There is no longer a strong black identity in jazz, as there is not much of a black nationalist movement. Most young black jazz musicians follow in the footsteps of Wynton Marsalis, whom some people regard as a neoconservative. He is the curator of the jazz program at Lincoln Center. His partner is Stanley Crouch, the author of "The Hanging Judge," that takes aim at black nationalism, rap music, and other pet peeves. Marsalis and Crouch view the black revolution in jazz of the 1960s as a horrible excess akin to bra-burning or bellbottom jeans. They are trying to recreate the classic sound of Duke Ellington and Miles Davis, but what comes out has more of a museum quality than anything else. Part of the problem is that the vacuum in black politics creates a cultural vacuum as well.

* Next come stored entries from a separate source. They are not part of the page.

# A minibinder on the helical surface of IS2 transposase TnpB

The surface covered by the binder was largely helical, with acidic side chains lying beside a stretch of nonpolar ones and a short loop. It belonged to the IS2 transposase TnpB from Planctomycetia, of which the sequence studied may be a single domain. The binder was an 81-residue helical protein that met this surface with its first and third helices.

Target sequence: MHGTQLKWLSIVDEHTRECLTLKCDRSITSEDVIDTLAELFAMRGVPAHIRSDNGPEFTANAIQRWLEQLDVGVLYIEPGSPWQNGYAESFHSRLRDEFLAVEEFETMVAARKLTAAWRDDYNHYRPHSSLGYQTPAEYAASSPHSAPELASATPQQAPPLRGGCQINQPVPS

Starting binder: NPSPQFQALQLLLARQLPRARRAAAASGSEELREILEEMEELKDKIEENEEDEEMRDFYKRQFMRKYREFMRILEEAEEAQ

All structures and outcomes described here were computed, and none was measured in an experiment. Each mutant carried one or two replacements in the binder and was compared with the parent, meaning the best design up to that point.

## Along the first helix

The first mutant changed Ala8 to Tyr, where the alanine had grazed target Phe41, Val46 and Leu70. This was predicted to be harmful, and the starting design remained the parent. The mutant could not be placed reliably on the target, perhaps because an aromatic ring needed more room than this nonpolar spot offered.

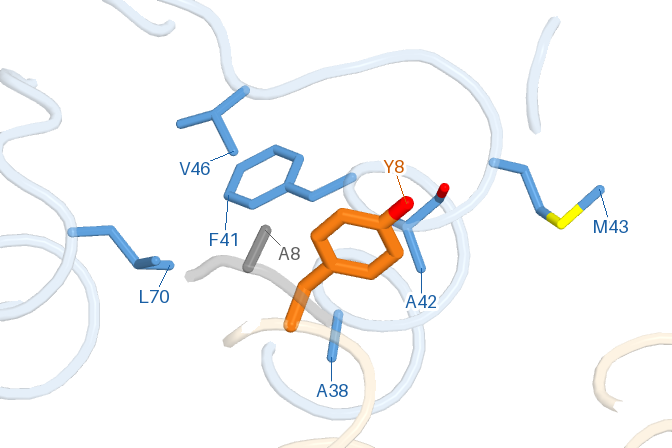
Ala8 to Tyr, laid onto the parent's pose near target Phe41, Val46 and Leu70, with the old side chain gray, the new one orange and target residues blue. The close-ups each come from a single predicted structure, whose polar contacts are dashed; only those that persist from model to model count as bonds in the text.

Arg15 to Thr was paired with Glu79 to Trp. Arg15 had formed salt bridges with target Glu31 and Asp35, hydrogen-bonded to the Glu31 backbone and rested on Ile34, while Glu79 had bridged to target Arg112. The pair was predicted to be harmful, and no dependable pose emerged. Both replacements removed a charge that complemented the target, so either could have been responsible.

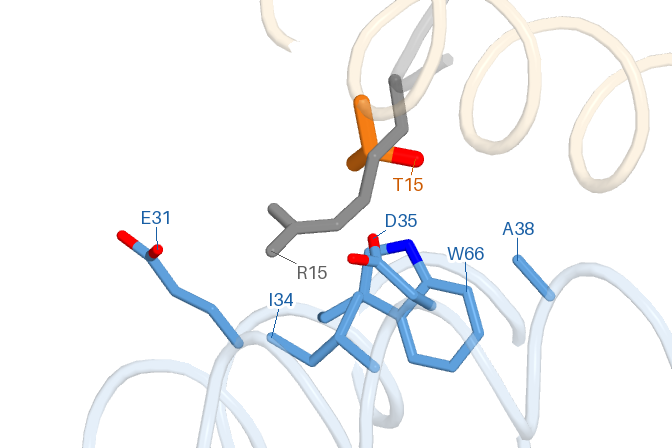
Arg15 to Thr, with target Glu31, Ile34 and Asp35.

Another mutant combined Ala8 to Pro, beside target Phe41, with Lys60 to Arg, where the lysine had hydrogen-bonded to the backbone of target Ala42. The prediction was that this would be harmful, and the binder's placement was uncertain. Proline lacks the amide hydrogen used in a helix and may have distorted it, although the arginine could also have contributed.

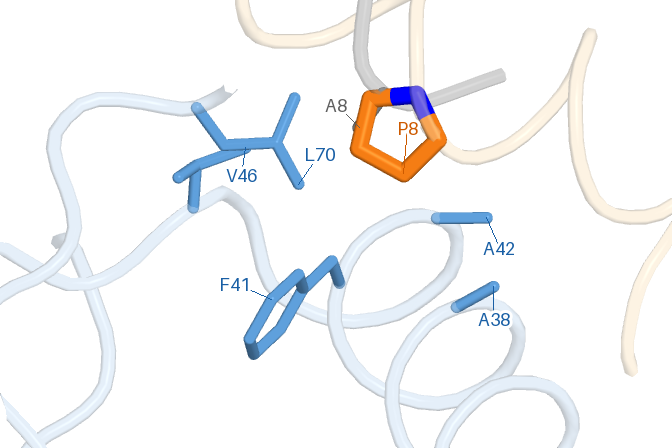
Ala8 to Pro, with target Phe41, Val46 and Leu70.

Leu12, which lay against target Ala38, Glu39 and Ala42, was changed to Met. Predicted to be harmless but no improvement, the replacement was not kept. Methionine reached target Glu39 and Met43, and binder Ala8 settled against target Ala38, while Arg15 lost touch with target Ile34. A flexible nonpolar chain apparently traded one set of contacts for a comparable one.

Jazz, like left politics, is marking time right now. It has always been deeply sensitized to shifts in American society. The white, or West Coast, jazz of the 1950s captured the detachment of a certain relatively privileged layer of society from mainstream values. It adopted an existentially "cool," mask-like form rather than one of protest. What could be a more perfect analogy for the early nuclear age than an art-form that seemed almost numb at times. In a few years, black jazz would find its own unique voice as well, as the civil rights movement took shape. Charlie Mingus was the prophet of this music, who wrote angry but beautiful songs inspired by such events as the Little Rock desegregation battle. These artistic dichotomies have deep roots in the racial contradictions of American society. A new music would engage with these contradictions and move to a higher level, but this can only occur when society itself provides the inspiration. It will be obvious when that moment is at hand.